Word for word, retype the lines from the one containing "Every structure and" to the one containing "## Step 3: Lys76Leu" below, keeping both end lines and dropping the pictures.

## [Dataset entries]
*** Block opens ***

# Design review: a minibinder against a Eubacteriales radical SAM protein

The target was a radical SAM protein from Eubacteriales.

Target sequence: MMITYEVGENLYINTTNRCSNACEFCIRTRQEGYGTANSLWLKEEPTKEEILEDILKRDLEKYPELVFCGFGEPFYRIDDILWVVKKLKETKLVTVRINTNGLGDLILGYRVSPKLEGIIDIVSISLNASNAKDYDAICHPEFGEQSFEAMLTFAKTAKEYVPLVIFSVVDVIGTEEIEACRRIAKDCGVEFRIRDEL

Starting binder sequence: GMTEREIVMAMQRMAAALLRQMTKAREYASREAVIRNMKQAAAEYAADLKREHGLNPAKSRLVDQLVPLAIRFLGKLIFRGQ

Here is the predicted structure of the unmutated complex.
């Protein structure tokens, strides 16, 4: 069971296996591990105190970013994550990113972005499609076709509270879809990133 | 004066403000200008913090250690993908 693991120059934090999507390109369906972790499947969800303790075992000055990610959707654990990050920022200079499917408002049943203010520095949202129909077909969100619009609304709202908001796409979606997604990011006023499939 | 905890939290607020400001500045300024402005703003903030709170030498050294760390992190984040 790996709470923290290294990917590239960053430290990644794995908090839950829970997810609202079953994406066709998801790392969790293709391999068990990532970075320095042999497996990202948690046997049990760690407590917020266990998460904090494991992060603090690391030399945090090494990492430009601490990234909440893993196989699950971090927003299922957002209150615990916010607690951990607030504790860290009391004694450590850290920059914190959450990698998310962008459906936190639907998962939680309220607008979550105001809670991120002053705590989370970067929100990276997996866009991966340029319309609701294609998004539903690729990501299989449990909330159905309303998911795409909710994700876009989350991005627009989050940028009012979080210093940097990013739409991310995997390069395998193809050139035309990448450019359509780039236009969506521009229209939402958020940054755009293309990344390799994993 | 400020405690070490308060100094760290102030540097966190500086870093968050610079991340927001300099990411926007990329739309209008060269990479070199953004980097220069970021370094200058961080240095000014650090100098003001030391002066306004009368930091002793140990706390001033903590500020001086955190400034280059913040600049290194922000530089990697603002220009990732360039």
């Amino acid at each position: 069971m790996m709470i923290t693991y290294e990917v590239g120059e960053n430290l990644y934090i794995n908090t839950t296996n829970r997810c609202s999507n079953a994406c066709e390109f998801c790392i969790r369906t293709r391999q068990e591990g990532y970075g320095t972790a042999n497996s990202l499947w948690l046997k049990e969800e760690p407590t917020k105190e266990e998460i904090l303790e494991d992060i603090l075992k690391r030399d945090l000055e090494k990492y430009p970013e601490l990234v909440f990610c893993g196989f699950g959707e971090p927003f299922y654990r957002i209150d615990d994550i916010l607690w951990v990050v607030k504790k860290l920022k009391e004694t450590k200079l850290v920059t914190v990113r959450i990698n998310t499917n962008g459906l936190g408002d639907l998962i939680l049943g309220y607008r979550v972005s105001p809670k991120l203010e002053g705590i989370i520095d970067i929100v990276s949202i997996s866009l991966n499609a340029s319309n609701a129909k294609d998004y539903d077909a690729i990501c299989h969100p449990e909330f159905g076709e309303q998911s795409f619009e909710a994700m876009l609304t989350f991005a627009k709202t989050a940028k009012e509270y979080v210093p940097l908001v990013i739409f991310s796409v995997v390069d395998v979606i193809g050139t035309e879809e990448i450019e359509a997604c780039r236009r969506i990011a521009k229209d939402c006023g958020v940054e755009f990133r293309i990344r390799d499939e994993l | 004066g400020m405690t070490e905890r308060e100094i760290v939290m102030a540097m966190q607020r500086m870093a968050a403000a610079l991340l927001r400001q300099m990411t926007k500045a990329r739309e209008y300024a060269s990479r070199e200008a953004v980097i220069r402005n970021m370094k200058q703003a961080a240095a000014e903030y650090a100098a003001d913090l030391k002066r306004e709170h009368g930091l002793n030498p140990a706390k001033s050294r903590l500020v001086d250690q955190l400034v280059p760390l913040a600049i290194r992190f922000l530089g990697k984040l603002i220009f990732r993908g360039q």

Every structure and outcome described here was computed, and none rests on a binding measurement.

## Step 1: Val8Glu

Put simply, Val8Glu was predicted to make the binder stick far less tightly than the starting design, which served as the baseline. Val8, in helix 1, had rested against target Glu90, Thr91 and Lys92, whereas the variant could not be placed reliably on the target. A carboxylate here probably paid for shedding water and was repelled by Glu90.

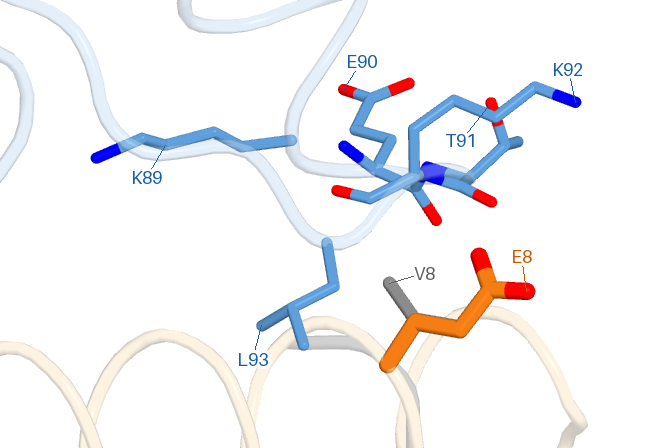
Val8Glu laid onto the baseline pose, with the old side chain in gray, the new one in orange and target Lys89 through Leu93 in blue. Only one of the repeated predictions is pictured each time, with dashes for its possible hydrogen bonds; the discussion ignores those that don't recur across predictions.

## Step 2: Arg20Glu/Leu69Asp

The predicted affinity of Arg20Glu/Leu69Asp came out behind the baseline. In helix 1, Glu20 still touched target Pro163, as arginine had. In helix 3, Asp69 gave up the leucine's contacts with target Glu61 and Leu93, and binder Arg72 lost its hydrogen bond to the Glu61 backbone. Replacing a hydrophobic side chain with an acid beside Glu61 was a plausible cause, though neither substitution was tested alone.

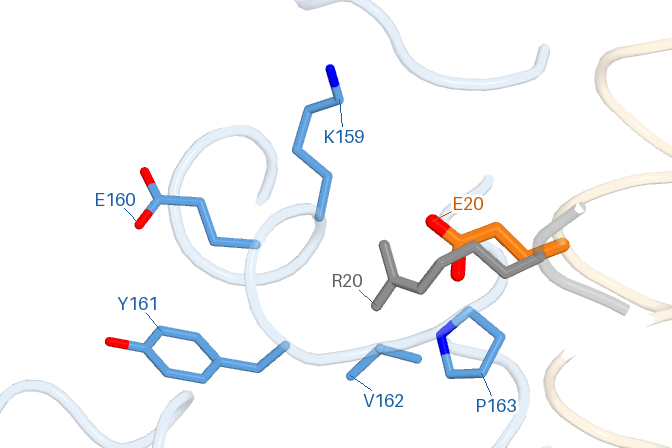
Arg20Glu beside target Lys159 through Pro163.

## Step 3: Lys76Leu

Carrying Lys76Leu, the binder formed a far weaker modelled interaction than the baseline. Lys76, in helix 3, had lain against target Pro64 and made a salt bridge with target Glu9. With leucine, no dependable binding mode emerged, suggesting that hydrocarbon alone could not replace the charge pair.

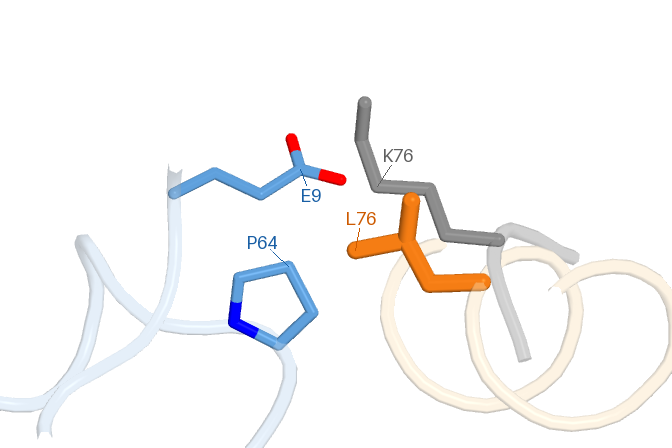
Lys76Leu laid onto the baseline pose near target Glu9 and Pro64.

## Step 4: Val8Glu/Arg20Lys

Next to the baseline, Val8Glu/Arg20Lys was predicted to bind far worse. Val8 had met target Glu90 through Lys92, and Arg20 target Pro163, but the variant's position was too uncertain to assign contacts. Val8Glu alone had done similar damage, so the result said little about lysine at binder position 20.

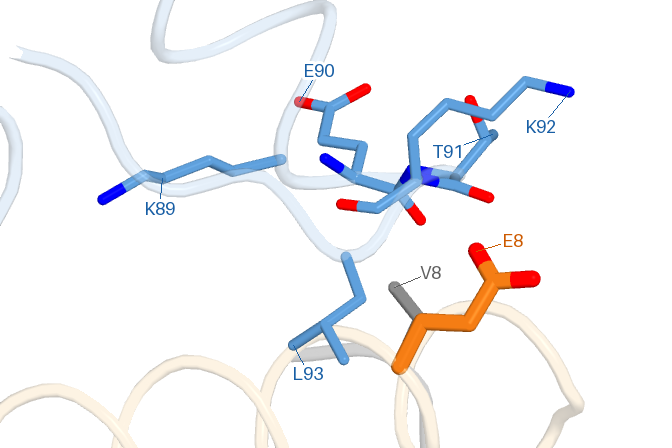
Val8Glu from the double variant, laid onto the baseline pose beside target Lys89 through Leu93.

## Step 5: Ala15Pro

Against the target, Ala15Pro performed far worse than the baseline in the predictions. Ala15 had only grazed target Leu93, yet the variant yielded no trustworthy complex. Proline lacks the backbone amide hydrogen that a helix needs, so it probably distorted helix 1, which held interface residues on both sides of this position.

*** Block closes ***

## [EXERCISE ANSWER]
Every structure and outcome described here was computed, and none rests on a binding measurement.

## Step 1: Val8Glu

Put simply, Val8Glu was predicted to make the binder stick far less tightly than the starting design, which served as the baseline. Val8, in helix 1, had rested against target Glu90, Thr91 and Lys92, whereas the variant could not be placed reliably on the target. A carboxylate here probably paid for shedding water and was repelled by Glu90.

Val8Glu laid onto the baseline pose, with the old side chain in gray, the new one in orange and target Lys89 through Leu93 in blue. Only one of the repeated predictions is pictured each time, with dashes for its possible hydrogen bonds; the discussion ignores those that don't recur across predictions.

## Step 2: Arg20Glu/Leu69Asp

The predicted affinity of Arg20Glu/Leu69Asp came out behind the baseline. In helix 1, Glu20 still touched target Pro163, as arginine had. In helix 3, Asp69 gave up the leucine's contacts with target Glu61 and Leu93, and binder Arg72 lost its hydrogen bond to the Glu61 backbone. Replacing a hydrophobic side chain with an acid beside Glu61 was a plausible cause, though neither substitution was tested alone.

Arg20Glu beside target Lys159 through Pro163.

## Step 3: Lys76Leu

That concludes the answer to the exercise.